Rust version of `cut` that respects delimiters

Primary LanguageRustMIT LicenseMIT

cutr

Rust version of cut that respects delimiters

Synopsis

Usage: cutr [OPTIONS] 
       <--fields <FIELDS>|--bytes <BYTES>|--chars <CHARS>> [FILES]...

Arguments:
  [FILES]...  Input file(s) [default: -]

Options:
  -d, --delimiter <DELIMITER>                Field delimiter [default: "\t"]
  -o, --output-delimiter <OUTPUT_DELIMITER>  Field delimiter
  -f, --fields <FIELDS>                      Selected fields
  -b, --bytes <BYTES>                        Selected bytes
  -c, --chars <CHARS>                        Selected chars
  -h, --help                                 Print help
  -V, --version                              Print version

Rationale

The standard BSD/GNU versions of cut do not respect escaped field delimiter. For example, given a file of comma-separated values (CSV) like so:

$ cat tests/inputs/books.csv
Author,Year,Title
Émile Zola,1865,La Confession de Claude
Samuel Beckett,1952,Waiting for Godot
Jules Verne,1870,"20,000 Leagues Under the Sea"

The comma in 20,000 Leagues Under the Sea is seen as a field delimiter and so the column is truncated:

$ cut -d , -f 3 tests/inputs/books.csv
Title
La Confession de Claude
Waiting for Godot
"20

This Rust version respects the escaped delimiter:

$ cutr -d , -f 3 tests/inputs/books.csv
Title
La Confession de Claude
Waiting for Godot
"20,000 Leagues Under the Sea"

Further, cut allows random selection of field but does not respect the order specified by the user.

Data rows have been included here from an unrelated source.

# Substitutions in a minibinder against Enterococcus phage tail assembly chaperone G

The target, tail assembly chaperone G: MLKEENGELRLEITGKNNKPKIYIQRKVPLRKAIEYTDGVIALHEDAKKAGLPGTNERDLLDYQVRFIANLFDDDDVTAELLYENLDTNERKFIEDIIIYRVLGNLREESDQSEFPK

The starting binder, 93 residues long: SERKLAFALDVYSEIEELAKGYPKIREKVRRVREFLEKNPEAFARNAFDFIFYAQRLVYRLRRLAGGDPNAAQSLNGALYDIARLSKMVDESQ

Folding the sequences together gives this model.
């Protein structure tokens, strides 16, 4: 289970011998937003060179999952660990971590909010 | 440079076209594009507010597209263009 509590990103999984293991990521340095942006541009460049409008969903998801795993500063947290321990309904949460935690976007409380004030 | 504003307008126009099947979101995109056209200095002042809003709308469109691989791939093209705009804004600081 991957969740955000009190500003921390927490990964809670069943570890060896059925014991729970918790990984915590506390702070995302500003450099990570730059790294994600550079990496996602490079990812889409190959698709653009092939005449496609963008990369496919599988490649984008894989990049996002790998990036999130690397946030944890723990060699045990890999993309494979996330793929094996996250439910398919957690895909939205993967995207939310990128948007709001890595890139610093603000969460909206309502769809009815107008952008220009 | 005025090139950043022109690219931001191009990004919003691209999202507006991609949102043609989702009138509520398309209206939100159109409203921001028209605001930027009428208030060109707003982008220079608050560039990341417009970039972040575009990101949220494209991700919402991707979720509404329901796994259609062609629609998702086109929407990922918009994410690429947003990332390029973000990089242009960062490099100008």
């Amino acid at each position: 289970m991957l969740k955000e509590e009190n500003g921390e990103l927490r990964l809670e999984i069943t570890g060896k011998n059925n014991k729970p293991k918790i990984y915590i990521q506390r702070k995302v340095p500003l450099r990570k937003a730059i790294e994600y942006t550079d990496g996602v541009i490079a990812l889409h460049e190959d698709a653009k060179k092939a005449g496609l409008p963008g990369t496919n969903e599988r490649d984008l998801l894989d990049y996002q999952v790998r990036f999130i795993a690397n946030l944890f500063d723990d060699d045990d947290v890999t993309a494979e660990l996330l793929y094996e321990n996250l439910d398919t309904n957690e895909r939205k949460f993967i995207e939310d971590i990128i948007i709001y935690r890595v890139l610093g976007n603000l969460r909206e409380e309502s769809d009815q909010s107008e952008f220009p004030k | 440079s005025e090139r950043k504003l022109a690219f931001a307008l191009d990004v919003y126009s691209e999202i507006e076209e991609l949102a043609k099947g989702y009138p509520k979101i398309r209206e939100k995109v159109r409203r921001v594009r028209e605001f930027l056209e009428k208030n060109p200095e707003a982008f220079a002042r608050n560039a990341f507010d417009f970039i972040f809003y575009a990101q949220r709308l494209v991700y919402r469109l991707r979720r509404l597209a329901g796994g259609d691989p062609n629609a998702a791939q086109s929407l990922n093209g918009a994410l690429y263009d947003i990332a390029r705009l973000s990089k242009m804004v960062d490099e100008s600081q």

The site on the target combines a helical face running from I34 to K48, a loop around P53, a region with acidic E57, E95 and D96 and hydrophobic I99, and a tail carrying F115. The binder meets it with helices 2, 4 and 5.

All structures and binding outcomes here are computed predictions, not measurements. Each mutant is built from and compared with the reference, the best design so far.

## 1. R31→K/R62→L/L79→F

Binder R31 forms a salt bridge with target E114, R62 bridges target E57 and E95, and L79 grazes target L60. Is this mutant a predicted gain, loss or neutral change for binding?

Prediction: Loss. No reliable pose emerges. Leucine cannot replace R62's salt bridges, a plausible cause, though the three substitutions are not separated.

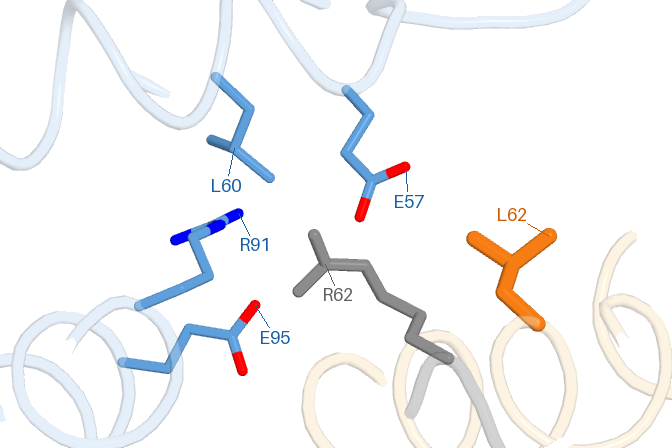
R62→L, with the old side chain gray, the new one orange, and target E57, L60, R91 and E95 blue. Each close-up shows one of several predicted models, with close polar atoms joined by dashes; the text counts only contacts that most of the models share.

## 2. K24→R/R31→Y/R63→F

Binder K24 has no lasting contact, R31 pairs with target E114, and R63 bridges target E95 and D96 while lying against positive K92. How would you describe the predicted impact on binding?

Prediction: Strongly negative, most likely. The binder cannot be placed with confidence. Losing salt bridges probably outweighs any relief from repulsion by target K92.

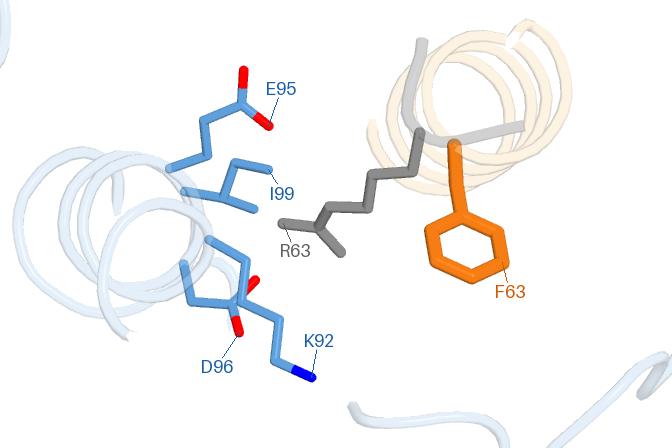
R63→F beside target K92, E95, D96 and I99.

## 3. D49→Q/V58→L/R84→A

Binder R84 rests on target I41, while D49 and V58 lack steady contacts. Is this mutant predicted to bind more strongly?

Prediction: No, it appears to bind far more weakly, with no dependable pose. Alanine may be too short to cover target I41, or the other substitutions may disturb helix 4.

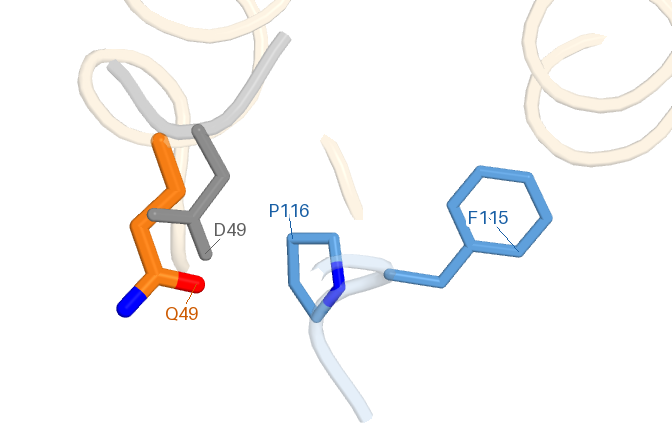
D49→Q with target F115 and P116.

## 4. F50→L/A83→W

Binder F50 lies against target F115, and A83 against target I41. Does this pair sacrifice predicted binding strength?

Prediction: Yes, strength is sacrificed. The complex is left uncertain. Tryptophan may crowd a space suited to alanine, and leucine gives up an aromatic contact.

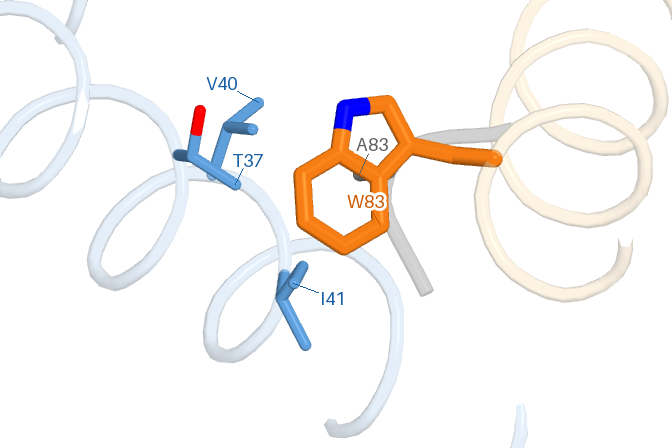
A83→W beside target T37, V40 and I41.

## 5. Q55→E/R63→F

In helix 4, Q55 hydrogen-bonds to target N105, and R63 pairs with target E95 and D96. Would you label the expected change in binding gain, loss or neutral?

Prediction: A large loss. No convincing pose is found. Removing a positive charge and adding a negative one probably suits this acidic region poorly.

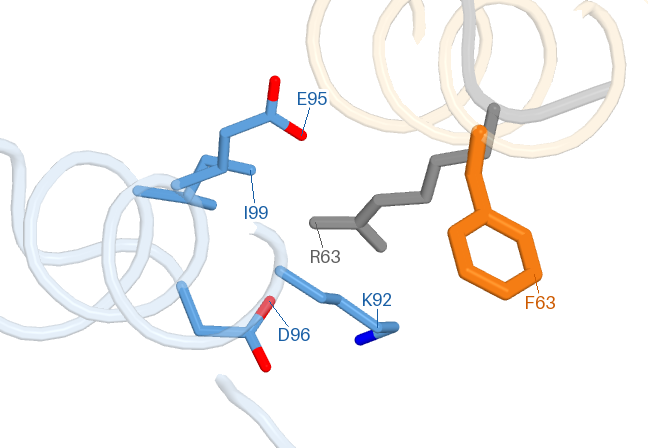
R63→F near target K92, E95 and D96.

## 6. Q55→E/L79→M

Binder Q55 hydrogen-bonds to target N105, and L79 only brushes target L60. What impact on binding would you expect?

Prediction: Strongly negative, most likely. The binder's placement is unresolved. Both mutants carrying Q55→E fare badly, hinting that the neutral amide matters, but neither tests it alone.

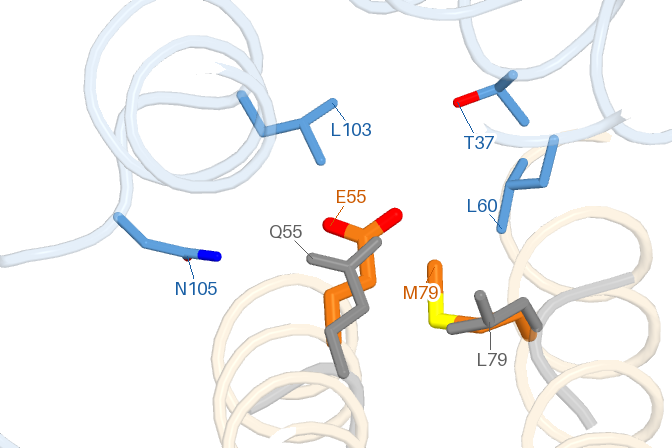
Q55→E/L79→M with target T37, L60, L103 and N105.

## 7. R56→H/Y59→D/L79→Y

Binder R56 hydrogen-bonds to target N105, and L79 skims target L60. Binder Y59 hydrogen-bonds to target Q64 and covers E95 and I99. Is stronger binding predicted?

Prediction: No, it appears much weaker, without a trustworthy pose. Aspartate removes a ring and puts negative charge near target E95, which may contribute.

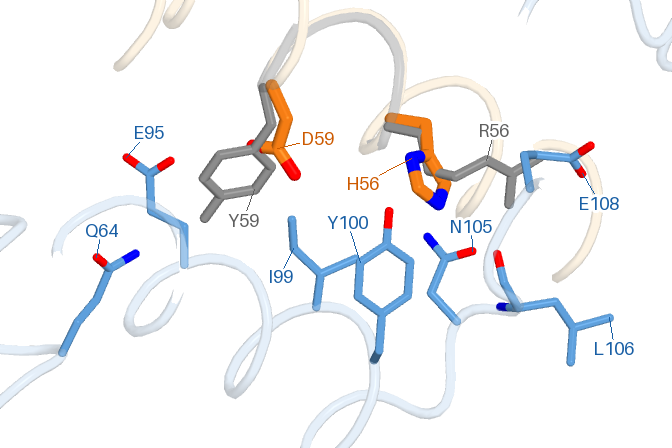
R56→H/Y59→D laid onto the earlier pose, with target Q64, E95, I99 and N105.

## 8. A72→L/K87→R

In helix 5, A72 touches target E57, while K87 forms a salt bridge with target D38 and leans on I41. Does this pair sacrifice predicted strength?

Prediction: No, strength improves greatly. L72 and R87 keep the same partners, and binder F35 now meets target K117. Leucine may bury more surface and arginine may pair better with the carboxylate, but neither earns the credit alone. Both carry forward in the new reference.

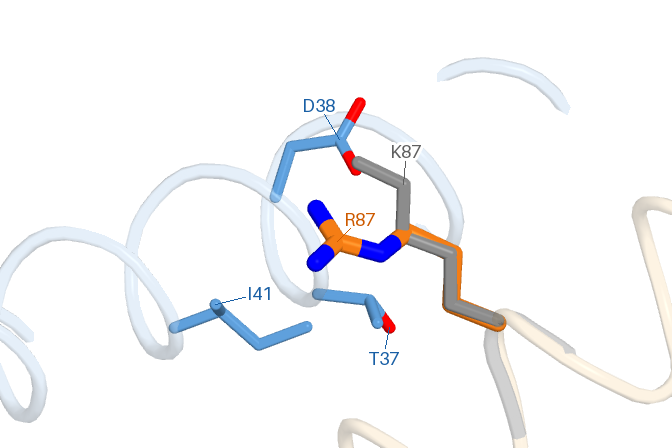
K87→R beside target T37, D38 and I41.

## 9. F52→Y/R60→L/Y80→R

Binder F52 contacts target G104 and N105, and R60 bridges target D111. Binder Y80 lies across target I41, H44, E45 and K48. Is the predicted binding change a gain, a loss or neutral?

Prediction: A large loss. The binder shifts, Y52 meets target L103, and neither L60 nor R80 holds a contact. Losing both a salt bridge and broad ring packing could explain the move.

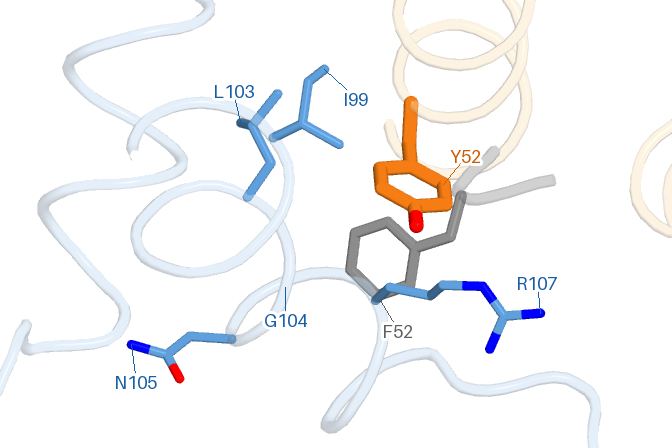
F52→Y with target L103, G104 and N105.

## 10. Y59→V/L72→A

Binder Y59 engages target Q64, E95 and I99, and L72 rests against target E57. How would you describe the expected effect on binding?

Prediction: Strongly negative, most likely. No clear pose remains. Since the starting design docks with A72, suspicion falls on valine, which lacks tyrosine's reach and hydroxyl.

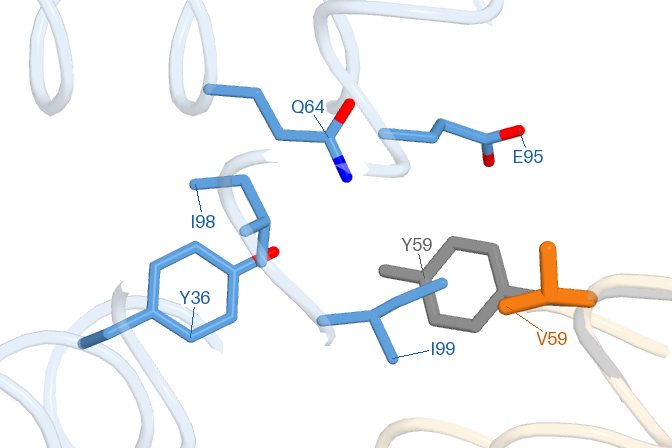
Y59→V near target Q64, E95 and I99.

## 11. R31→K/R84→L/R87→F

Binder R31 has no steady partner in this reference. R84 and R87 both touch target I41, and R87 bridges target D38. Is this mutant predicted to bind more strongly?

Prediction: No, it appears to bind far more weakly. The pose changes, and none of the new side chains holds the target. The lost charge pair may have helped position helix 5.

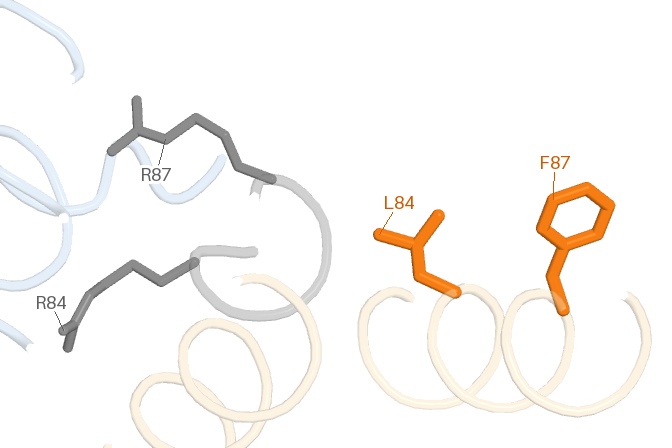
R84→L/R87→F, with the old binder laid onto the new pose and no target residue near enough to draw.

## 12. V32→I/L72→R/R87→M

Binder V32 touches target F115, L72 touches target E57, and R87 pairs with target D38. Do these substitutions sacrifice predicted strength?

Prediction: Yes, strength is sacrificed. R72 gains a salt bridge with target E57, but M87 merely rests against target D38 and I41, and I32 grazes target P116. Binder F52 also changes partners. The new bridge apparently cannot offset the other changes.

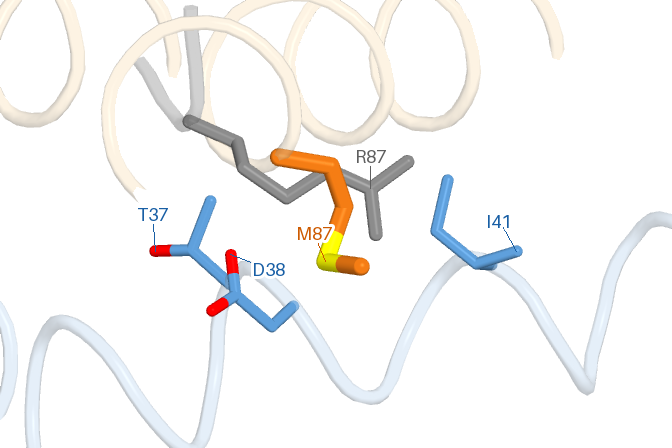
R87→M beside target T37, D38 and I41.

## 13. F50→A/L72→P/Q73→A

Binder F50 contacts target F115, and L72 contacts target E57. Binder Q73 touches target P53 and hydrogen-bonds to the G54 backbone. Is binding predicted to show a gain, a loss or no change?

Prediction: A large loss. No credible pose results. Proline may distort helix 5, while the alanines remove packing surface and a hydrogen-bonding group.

For example, in the following command, I would expect cut to return the columns ordered Year and then Author, but the tool returns them in their file order:

$ cut -d , -f 2,1 tests/inputs/books.csv
Author,Year
Émile Zola,1865
Samuel Beckett,1952
Jules Verne,1870

This Rust version will return the selections in the order requested:

$ cutr -d , -f 2,1 tests/inputs/books.csv
Year,Author
1865,Émile Zola
1952,Samuel Beckett
1870,Jules Verne

When parsing delimited files, the output field delimiter defaults to the input delimiter, but you may specify an alternate value. For example, the input file may be CSV but I want the output delimited with the tab character:

$cutr -d , -o $'\t' -f 2,1 tests/inputs/books.csv
Year	Author
1865	Émile Zola
1952	Samuel Beckett
1870	Jules Verne

TODO

  • The original cut tools allow for open selections such as -3 to indicate the first through third fields or 5- to indicate the fifth field to the end of the record. This version allows only closed ranges, so I would like to add this feature.